Della wriggled off the table and went for him

«Jim, darling,» she cried, «don’t look at me that way. I had my hair cut off and sold because I couldn’t have lived through Christmas without giving you a present. It’ll grow out again–you won’t mind, will you? I just had to do it. My hair grows awfully fast. Say `Merry Christmas!’ Jim, and let’s be happy. You don’t know what a nice– what a beautiful, nice gift I’ve got for you.»

«You’ve cut off your hair?» asked Jim, laboriously, as if he had not arrived at that patent fact yet even after the hardest mental labor.

«Cut it off and sold it,» said Della. «Don’t you like me just as well, anyhow? I’m me without my hair, ain’t I?»

Jim looked about the room curiously.

«You say your hair is gone?» he said, with an air almost of idiocy.

«You needn’t look for it,» said Della. «It’s sold, I tell you–sold and gone, too. It’s Christmas Eve, boy. Be good to me, for it went for you. Maybe the hairs of my head were numbered,» she went on with sudden serious sweetness, «but nobody could ever count my love for you. Shall I put the chops on, Jim?»

Out of his trance Jim seemed quickly to wake. He enfolded his Della. For ten seconds let us regard with discreet scrutiny some inconsequential object in the other direction. Eight dollars a week or a million a year–what is the difference? A mathematician or a wit would give you the wrong answer. The magi brought valuable gifts, but that was not among them. This dark assertion will be illuminated later on.

Jim drew a package from his overcoat pocket and threw it upon the table

«Don’t make any mistake, Dell,» he said, «about me. I don’t think there’s anything in the way of a haircut or a shave or a shampoo that could make me like my girl any less. But if you’ll unwrap that package you may see why you had me going a while at first.»

White fingers and nimble tore at the string and paper. And then an ecstatic scream of joy; and then, alas! a quick feminine change to hysterical tears and wails, necessitating the immediate employment of all the comforting powers of the lord of the flat.

For there lay The Combs–the set of combs, side and back, that Della had worshipped long in a Broadway window. Beautiful combs, pure tortoise shell, with jewelled rims–just the shade to wear in the beautiful vanished hair. They were expensive combs, she knew, and her heart had simply craved and yearned over them without the least hope of possession. And now, they were hers, but the tresses that should have adorned the coveted adornments were gone.
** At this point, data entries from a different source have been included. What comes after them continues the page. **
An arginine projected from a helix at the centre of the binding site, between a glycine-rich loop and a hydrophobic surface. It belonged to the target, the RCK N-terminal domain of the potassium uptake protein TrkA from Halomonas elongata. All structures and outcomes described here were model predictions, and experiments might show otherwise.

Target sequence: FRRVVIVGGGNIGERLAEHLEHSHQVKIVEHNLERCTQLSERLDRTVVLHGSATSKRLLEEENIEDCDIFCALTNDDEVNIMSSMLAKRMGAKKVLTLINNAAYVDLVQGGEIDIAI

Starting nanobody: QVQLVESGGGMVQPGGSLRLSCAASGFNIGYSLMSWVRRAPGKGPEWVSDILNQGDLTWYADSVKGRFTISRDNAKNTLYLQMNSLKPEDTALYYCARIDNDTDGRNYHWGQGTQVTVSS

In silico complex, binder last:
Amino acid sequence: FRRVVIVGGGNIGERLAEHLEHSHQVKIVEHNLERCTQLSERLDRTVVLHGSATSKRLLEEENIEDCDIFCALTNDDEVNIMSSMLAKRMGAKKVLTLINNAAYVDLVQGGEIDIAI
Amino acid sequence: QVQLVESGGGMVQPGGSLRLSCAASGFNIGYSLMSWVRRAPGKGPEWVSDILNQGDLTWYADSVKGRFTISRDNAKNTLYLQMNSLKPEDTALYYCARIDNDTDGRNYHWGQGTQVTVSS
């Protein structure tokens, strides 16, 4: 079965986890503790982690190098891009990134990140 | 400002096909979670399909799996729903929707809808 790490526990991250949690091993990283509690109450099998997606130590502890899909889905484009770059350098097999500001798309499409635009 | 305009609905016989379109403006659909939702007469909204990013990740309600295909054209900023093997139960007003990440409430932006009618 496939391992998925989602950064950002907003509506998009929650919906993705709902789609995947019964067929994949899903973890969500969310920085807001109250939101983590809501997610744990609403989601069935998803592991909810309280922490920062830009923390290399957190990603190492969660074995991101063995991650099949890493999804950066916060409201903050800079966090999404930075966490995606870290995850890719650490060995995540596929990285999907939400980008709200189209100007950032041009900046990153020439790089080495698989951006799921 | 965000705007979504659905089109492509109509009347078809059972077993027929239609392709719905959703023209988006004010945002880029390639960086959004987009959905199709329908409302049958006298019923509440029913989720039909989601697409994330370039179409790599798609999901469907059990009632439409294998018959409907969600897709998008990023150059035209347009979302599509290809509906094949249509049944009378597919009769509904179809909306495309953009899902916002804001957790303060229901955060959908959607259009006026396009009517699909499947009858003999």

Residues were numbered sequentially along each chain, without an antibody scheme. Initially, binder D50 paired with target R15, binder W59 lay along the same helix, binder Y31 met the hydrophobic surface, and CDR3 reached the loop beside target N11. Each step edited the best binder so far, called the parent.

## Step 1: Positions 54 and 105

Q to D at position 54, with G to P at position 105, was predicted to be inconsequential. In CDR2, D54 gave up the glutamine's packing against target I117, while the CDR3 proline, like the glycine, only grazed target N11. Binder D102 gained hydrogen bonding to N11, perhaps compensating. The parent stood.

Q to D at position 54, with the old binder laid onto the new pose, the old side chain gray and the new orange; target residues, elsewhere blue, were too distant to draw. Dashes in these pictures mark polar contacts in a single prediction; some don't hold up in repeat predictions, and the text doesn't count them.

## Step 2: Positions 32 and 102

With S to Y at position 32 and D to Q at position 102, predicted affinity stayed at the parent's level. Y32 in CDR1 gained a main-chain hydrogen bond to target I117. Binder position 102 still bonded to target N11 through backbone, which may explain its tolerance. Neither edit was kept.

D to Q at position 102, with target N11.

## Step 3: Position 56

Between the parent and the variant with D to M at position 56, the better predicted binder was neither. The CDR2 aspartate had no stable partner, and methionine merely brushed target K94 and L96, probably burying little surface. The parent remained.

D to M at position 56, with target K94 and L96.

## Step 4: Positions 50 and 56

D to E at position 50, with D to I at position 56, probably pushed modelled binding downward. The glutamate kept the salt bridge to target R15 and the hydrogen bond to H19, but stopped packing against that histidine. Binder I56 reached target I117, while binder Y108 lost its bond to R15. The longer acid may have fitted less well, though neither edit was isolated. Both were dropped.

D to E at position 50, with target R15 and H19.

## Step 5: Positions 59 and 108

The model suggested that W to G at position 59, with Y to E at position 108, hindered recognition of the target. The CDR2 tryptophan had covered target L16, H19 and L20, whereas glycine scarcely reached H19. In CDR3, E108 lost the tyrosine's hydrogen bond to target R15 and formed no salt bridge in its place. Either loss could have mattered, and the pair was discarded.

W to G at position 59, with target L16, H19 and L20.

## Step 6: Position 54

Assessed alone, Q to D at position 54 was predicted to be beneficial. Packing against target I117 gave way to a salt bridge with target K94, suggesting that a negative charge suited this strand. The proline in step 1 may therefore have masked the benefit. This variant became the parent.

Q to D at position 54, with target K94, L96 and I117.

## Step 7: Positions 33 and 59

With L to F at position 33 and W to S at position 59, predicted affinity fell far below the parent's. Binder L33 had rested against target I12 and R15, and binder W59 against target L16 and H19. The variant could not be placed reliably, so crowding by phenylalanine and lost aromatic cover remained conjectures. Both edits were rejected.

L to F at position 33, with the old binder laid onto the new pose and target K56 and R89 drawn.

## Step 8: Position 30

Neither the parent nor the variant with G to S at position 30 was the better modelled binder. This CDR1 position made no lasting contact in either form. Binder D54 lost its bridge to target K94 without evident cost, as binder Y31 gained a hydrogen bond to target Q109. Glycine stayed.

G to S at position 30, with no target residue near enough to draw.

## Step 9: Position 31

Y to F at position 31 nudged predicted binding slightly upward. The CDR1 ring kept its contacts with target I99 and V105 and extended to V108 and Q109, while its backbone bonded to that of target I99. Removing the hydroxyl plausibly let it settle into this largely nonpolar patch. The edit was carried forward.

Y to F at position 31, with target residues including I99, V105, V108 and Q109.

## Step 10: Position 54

But she hugged them to her bosom, and at length she was able to look up with dim eyes and a smile and say: «My hair grows so fast, Jim!»
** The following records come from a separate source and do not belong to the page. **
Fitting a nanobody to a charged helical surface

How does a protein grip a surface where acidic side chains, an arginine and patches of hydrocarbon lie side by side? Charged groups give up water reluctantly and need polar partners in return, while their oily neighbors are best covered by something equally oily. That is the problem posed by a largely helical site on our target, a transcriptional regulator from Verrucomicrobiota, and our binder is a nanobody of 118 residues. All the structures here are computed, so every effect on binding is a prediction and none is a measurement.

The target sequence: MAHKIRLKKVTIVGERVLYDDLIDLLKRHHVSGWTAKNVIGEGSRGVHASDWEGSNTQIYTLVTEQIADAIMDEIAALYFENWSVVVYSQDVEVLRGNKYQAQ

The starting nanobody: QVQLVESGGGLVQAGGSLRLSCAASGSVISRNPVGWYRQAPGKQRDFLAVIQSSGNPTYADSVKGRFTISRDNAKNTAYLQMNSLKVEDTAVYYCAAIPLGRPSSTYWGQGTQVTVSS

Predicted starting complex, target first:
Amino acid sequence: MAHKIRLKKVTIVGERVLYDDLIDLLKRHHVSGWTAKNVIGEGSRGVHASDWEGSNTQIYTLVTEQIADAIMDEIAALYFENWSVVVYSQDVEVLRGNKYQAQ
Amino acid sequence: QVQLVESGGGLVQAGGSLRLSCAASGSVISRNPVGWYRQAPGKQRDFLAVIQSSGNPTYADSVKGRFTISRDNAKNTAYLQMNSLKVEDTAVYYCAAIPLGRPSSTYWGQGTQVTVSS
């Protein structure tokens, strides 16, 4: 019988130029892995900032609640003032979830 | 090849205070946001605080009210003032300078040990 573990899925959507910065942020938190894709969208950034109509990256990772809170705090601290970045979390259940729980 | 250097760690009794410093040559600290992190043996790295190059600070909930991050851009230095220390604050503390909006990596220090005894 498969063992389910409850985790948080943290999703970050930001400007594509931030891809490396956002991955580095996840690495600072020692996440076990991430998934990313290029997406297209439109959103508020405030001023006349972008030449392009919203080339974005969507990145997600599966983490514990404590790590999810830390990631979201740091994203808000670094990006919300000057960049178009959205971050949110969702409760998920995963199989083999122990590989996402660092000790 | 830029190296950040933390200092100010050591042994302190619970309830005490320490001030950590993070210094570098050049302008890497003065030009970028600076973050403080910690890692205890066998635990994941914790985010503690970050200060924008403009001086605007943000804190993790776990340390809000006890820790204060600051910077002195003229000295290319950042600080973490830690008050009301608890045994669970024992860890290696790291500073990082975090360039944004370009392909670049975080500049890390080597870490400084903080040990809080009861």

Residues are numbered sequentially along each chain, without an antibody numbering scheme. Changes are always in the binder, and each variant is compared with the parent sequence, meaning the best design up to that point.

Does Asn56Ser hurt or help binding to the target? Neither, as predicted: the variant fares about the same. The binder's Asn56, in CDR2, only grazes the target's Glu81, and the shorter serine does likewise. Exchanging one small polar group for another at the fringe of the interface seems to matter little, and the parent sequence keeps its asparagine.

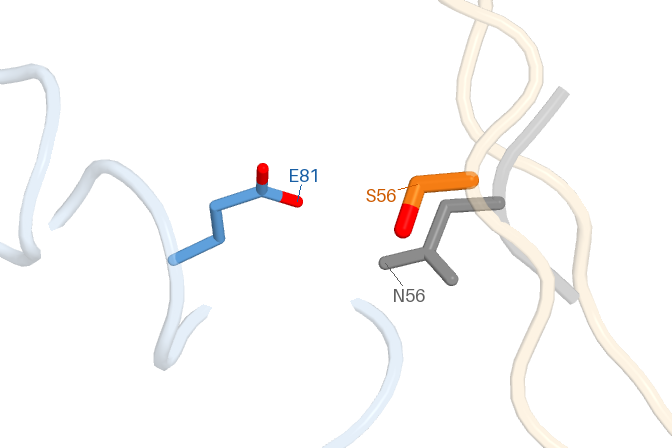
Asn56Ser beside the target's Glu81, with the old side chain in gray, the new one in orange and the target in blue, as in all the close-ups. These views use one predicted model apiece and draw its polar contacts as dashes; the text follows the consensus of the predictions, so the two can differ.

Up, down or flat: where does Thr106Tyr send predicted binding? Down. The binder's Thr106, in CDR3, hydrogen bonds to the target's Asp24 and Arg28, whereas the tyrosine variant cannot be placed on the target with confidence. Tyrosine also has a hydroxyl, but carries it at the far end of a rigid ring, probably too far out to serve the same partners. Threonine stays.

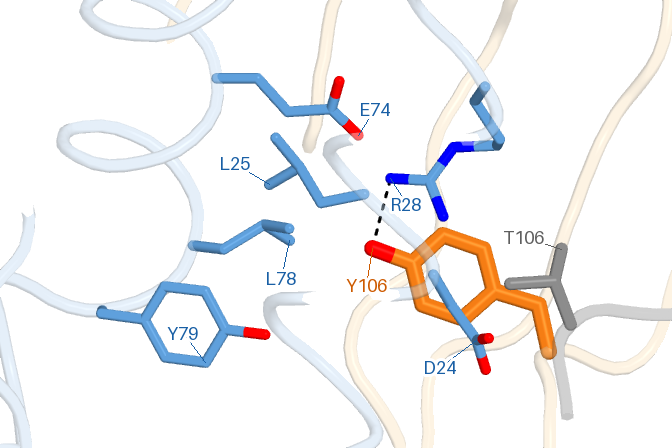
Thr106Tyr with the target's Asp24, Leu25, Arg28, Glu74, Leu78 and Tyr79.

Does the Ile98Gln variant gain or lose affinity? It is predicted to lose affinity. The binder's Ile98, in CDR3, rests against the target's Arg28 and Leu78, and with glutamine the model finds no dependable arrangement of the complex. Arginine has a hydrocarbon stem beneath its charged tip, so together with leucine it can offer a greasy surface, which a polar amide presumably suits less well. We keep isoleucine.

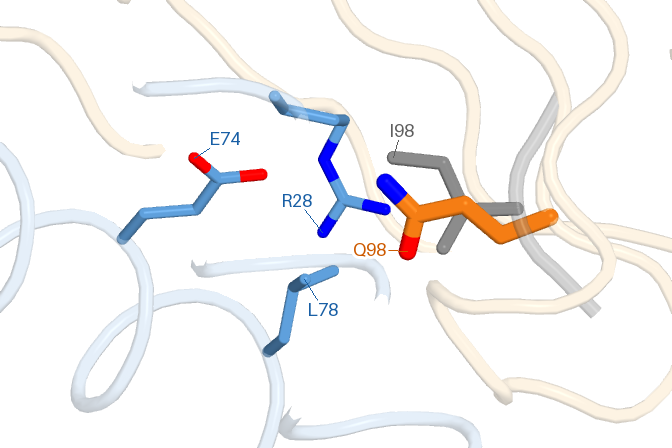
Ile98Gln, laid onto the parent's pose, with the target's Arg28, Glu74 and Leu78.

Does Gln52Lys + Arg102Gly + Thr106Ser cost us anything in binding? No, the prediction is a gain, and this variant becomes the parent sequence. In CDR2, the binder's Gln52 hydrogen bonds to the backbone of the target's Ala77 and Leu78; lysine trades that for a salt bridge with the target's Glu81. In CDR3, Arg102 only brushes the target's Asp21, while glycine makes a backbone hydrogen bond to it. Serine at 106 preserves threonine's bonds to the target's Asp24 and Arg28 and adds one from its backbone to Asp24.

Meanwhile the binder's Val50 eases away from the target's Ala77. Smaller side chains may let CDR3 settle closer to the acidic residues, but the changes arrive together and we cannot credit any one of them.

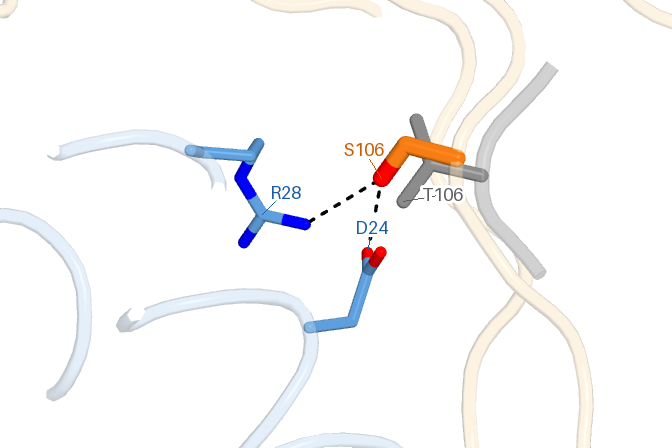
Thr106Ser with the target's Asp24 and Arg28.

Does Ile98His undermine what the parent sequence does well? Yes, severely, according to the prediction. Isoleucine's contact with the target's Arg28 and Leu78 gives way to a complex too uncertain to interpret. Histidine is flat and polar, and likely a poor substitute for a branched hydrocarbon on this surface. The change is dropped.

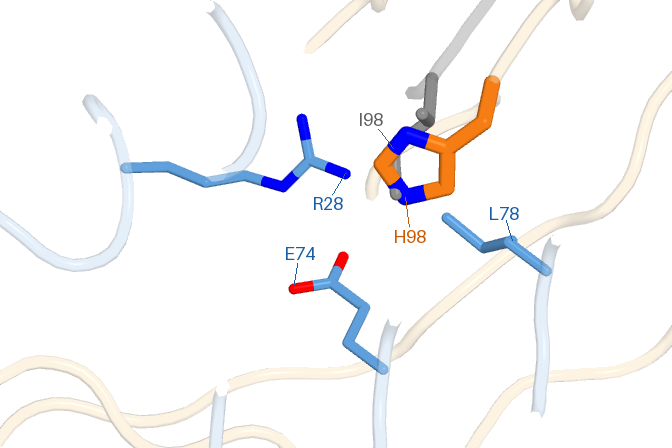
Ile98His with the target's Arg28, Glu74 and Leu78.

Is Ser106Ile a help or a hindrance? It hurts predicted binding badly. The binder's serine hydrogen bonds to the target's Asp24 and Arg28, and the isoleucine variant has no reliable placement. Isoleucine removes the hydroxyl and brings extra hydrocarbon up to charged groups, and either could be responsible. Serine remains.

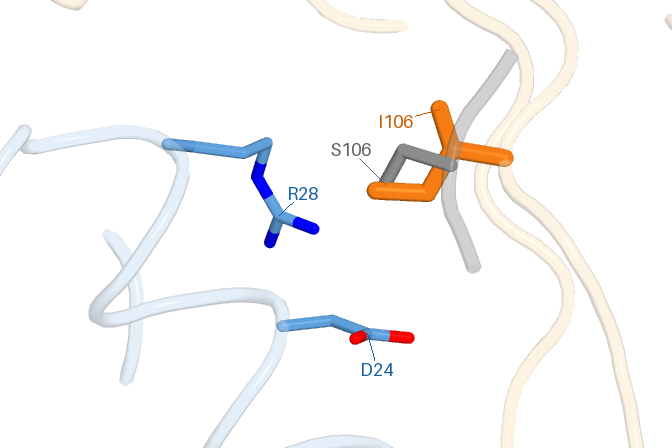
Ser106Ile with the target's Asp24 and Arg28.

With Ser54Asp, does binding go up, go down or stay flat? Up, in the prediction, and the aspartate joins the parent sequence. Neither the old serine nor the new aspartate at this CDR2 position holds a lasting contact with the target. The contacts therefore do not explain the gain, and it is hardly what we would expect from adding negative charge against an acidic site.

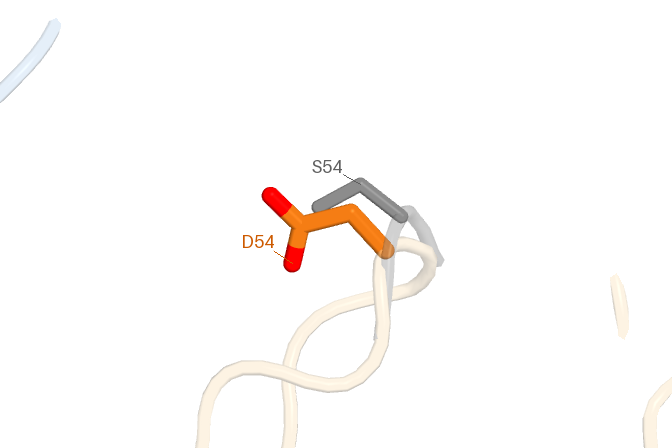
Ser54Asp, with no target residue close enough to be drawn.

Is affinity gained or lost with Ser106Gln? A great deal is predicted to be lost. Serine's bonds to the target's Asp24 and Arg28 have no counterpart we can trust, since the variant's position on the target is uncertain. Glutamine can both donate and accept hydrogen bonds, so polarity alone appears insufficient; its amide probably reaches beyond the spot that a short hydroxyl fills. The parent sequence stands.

And them Della leaped up like a little singed cat and cried, «Oh, oh!»

Jim had not yet seen his beautiful present. She held it out to him eagerly upon her open palm. The dull precious metal seemed to flash with a reflection of her bright and ardent spirit.

«Isn’t it a dandy, Jim? I hunted all over town to find it. You’ll have to look at the time a hundred times a day now. Give me your watch. I want to see how it looks on it.»
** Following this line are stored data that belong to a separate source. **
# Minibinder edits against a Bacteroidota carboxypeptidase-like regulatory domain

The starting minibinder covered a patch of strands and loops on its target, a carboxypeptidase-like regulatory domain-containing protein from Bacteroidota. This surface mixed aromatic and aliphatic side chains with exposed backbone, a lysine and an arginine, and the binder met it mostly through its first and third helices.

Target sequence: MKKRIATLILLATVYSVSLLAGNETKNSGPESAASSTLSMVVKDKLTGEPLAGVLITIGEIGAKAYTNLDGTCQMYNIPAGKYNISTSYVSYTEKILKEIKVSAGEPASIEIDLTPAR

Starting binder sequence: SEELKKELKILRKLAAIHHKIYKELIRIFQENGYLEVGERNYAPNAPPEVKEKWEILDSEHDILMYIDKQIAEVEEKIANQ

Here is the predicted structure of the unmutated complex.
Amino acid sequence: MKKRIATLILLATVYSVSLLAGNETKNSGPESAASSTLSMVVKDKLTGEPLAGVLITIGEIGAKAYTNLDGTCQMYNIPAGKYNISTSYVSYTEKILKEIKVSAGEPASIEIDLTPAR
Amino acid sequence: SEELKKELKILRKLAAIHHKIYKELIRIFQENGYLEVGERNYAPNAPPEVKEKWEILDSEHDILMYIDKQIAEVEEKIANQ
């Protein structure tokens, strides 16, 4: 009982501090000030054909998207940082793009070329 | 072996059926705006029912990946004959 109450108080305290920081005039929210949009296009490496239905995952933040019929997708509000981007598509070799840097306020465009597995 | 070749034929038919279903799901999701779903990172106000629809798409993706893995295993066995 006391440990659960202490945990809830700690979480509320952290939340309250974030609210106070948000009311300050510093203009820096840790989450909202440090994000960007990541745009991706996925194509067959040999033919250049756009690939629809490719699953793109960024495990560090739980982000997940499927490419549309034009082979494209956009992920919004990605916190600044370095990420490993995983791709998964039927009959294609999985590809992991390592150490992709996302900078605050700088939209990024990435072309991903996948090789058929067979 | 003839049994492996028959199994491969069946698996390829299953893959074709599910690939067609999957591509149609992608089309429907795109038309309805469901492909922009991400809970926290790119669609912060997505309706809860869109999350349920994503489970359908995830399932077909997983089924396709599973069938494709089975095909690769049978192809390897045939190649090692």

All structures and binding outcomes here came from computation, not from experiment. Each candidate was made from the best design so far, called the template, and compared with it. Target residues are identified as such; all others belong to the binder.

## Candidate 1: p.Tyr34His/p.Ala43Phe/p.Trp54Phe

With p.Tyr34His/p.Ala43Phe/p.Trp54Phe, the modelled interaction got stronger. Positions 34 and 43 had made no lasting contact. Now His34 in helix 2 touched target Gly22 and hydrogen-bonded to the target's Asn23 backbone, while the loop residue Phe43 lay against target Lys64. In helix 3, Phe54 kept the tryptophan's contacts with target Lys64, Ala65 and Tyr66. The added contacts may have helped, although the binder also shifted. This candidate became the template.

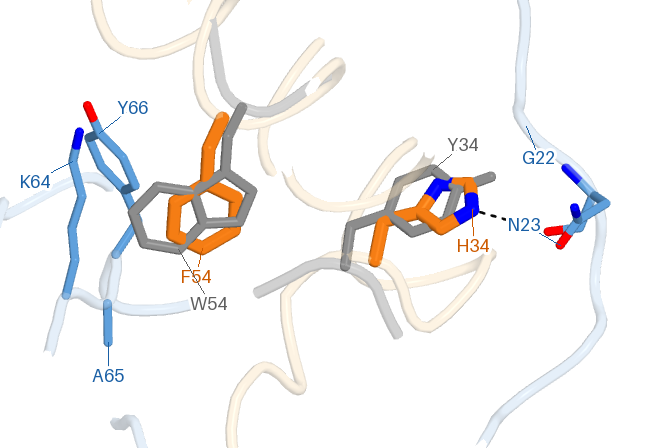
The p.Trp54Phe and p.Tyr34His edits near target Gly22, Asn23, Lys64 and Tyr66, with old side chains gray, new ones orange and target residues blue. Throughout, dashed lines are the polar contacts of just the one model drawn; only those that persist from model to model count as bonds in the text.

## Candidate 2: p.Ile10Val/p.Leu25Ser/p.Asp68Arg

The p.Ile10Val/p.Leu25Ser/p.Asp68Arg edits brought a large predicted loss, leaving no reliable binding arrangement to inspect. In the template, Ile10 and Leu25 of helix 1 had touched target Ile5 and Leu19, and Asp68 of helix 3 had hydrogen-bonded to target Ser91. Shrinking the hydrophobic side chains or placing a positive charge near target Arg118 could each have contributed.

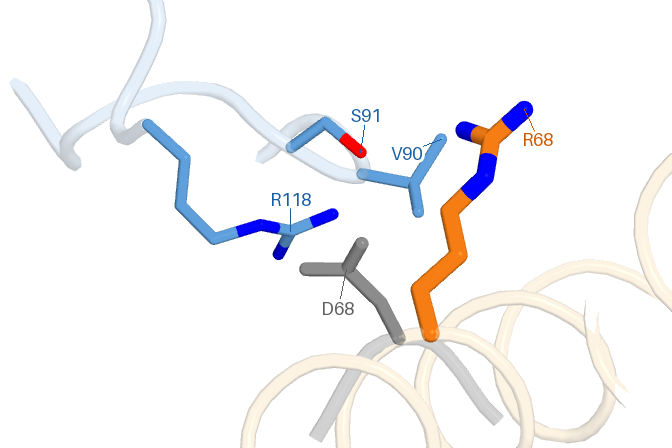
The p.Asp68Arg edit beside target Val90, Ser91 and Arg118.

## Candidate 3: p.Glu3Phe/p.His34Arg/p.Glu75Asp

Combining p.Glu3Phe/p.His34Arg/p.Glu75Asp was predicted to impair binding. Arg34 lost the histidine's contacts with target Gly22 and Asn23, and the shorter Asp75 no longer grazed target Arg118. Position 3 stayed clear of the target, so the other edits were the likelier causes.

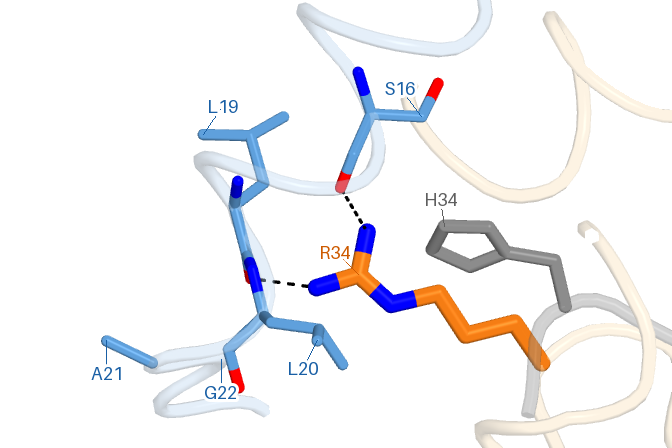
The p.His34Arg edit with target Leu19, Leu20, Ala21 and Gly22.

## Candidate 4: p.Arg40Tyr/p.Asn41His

Instead of obeying, Jim tumbled down on the couch and put his hands under the back of his head and smiled.

«Dell,» said he, «let’s put our Christmas presents away and keep ‘em a while. They’re too nice to use just at present. I sold the watch to get the money to buy your combs. And now suppose you put the chops on.

The magi, as you know, were wise men–wonderfully wise men–who brought gifts to the Babe in the manger. They invented the art of giving Christmas presents. Being wise, their gifts were no doubt wise ones, possibly bearing the privilege of exchange in case of duplication. And here I have lamely related to you the uneventful chronicle of two foolish children in a flat who most unwisely sacrificed for each other the greatest treasures of their house. But in a last word to the wise of these days let it be said that of all who give gifts these two were the wisest. O all who give and receive gifts, such as they are wisest. Everywhere they are wisest. They are the magi.